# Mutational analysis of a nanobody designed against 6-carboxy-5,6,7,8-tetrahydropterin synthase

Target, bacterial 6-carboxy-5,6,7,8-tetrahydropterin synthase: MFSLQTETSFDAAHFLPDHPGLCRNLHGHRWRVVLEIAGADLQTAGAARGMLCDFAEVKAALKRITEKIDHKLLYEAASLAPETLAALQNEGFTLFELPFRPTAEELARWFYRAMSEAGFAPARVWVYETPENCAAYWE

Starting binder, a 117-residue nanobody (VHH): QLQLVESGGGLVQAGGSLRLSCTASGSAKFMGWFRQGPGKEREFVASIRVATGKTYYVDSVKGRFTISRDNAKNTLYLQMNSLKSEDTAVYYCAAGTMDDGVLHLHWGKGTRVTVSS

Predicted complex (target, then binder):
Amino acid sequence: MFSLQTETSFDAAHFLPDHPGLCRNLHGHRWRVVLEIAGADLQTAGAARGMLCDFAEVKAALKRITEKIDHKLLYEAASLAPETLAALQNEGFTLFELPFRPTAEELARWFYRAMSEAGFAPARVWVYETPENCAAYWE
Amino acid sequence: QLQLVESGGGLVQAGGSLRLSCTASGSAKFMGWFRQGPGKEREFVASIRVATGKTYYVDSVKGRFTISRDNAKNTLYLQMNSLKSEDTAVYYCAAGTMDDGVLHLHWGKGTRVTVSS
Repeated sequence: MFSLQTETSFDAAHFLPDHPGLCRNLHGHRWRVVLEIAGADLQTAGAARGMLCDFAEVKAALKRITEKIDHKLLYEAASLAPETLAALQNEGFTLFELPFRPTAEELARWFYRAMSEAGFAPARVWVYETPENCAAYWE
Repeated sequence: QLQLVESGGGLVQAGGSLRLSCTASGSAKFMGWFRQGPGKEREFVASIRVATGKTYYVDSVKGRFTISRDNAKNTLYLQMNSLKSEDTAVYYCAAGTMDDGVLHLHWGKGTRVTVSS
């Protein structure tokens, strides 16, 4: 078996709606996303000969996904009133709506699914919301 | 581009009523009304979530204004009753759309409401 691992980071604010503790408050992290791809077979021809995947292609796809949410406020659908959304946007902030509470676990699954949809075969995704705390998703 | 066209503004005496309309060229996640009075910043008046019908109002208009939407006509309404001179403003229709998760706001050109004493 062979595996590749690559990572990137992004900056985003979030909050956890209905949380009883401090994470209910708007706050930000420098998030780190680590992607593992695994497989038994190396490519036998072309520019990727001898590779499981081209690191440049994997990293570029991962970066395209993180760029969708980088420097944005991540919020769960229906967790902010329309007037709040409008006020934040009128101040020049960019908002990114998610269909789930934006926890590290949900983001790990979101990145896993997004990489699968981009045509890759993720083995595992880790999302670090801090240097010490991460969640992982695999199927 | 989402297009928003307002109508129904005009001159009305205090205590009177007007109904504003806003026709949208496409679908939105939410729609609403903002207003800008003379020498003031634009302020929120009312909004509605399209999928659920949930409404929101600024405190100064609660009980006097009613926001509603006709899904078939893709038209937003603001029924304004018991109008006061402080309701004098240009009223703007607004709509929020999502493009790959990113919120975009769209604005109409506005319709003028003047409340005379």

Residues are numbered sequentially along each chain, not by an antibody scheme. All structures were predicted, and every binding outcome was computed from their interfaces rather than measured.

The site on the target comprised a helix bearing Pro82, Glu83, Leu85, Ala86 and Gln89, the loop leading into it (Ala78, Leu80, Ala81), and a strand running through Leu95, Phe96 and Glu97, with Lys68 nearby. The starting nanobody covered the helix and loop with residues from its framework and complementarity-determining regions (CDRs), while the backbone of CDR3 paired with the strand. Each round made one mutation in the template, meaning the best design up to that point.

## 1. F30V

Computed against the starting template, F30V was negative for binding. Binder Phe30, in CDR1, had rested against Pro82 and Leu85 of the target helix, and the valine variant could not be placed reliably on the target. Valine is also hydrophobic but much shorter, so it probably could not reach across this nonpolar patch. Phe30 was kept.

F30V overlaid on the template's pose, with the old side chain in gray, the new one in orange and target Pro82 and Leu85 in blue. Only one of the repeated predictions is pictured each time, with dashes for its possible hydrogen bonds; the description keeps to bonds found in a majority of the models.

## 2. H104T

----------------------------------------

Using the entries shown above, reproduce verbatim the lines from the line bearing "Target, bacterial 6-carboxy-5,6,7,8-tetrahydropterin" to the line bearing "Starting binder, a", inclusive.

**EXPECTED ANSWER**.
Target, bacterial 6-carboxy-5,6,7,8-tetrahydropterin synthase: MFSLQTETSFDAAHFLPDHPGLCRNLHGHRWRVVLEIAGADLQTAGAARGMLCDFAEVKAALKRITEKIDHKLLYEAASLAPETLAALQNEGFTLFELPFRPTAEELARWFYRAMSEAGFAPARVWVYETPENCAAYWE

Starting binder, a 117-residue nanobody (VHH): QLQLVESGGGLVQAGGSLRLSCTASGSAKFMGWFRQGPGKEREFVASIRVATGKTYYVDSVKGRFTISRDNAKNTLYLQMNSLKSEDTAVYYCAAGTMDDGVLHLHWGKGTRVTVSS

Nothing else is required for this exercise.